The produced membrane models were employed in experiments carried out at the ILL to study the interaction with COVID-19 particles, leading to publications in both the Journal of the American Chemical Society and Scientific Reports. “The results were robust and we got very good feedback,” explains Batchu. “We’re now getting enquiries from people around the world who are interested in procuring these natural lipids as there is no other neutron facility that has the ability to synthesise them.”

The success achieved at the L-Lab required the collaborative involvement of many different experts – including technicians, researchers, instrument scientists and PhD students, in addition to infrastructure across a number of different institutes. Expert guidance for the neutron experiments and data analysis was provided by Giovanna Fragneto (European Spallation Source) and Alessandra Luchini (University of Perugia). Experiments were carried out using instruments at both the ILL – small-angle neutron scattering (SANS) on D22 with the help of Lionel Porcar and Anne Martel, and neutron reflectometry (NR) on FIGARO with the help of Armando Maestro – and the European Synchrotron (ESRF) – small-angle X-ray scattering (SAXS) on BM29 with the help of Mark Tully.

Deuterated P. pastoris yeast cells were grown at the ILL’s deuteration facility, D-lab by Valerie Laux. The ILL/ESRF Partnership for Soft Condensed Matter (PSCM), under the guidance of Leonardo Chiappisi, provided the instrumentation necessary to perform quartz crystal microbalance with dissipation monitoring (QCM-D) measurements, while world-class expertise in gas chromatography-mass spectrometry (GC-MS) was provided by Cyrille Botté and Yoshiki Yamaryo-Botté at the Institute for Advanced Biosciences(IAB).

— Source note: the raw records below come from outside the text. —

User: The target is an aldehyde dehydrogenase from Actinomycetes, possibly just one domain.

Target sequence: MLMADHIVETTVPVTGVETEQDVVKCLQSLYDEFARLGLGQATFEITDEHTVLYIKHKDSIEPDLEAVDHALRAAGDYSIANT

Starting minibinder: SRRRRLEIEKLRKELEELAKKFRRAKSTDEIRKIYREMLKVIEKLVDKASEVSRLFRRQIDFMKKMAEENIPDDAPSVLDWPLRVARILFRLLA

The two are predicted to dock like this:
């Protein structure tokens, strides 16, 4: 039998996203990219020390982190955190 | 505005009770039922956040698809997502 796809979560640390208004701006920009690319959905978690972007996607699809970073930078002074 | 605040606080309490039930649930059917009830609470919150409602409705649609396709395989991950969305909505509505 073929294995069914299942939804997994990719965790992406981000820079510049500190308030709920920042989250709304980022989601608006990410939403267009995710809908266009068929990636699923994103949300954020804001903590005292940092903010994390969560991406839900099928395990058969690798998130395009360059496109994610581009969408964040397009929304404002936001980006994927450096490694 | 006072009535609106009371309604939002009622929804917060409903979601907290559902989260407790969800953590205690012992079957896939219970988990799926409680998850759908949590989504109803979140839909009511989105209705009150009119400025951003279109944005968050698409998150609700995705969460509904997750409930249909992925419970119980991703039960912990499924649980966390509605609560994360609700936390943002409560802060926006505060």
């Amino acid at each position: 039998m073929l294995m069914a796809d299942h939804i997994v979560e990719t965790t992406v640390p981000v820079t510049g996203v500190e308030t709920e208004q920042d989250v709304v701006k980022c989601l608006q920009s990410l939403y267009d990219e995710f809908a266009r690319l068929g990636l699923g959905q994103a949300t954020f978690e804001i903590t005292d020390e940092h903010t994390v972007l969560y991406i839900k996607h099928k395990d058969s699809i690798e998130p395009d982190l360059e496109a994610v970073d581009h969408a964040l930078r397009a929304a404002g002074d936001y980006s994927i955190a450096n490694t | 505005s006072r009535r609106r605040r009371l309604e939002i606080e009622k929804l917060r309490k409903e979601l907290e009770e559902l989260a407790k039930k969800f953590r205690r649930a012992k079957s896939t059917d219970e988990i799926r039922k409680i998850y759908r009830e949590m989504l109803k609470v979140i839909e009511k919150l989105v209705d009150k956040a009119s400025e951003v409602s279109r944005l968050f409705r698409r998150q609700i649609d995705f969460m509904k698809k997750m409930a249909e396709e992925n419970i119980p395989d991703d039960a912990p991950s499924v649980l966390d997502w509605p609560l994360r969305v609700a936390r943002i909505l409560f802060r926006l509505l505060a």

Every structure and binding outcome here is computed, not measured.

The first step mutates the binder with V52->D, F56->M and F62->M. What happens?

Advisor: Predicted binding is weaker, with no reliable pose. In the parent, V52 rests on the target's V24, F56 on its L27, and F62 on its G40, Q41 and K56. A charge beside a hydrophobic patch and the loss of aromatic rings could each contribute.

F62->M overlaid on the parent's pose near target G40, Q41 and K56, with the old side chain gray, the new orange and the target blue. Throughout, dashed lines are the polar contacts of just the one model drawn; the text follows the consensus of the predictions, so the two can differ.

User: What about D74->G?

Another key element is CoruxFit, an open-source data analysis program built from scratch by Giacomo Corucci with valuable advice from Alessandra Luchini, Ernesto Scoppola (Max Planck Institute of Colloids and Interfaces), Francesco Spinozzi and Enrico Baldassarri (Università Politecnica delle Marche) and Moritz Frewein (Aix-Marseille University).

Corucci, now working as a postdoctoral researcher at Imperial College London, developed CoruxFit during his PhD at the ILL, jointly funded by the Université Grenoble Alpes (UGA). “Giacomo’s PhD was on a completely different project concerning phospholipases but he was so dedicated and motivated that he managed to advance both projects in parallel,” explains Batchu.

The scientists are now working to publish articles detailing CoruxFit – which has already been shared with other researchers to support their data analysis, in addition to results demonstrating the extension of the developed purification method to lipid extracts obtained from bacteria, in particular, E. coli. “There has been a huge rise in bacterial infections and there is thus significant interest in bacterial membrane systems in order to study their interaction with various antimicrobial peptides, drugs and molecules,” explains Batchu.

Initial work has also begun to continue advancing towards the ultimate goal: “Within each mixture there are several hundred different molecular species and what we want to be able to do is to separate out each of the individual molecular species from the complex mixture,” explains Batchu. The achievement of this goal would enable the creation of even more advanced cellular membrane models with properties that are both adjustable and controllable.

ILL support lab: L-Lab : Deuterated lipids at the ILL

Reference: Corucci, G., Batchu, K. C., et al. “Developing advanced models of biological membranes with hydrogenous and deuterated natural glycerophospholipid mixtures.” Journal of Colloid and Interface Science 645 (2023): 870-881.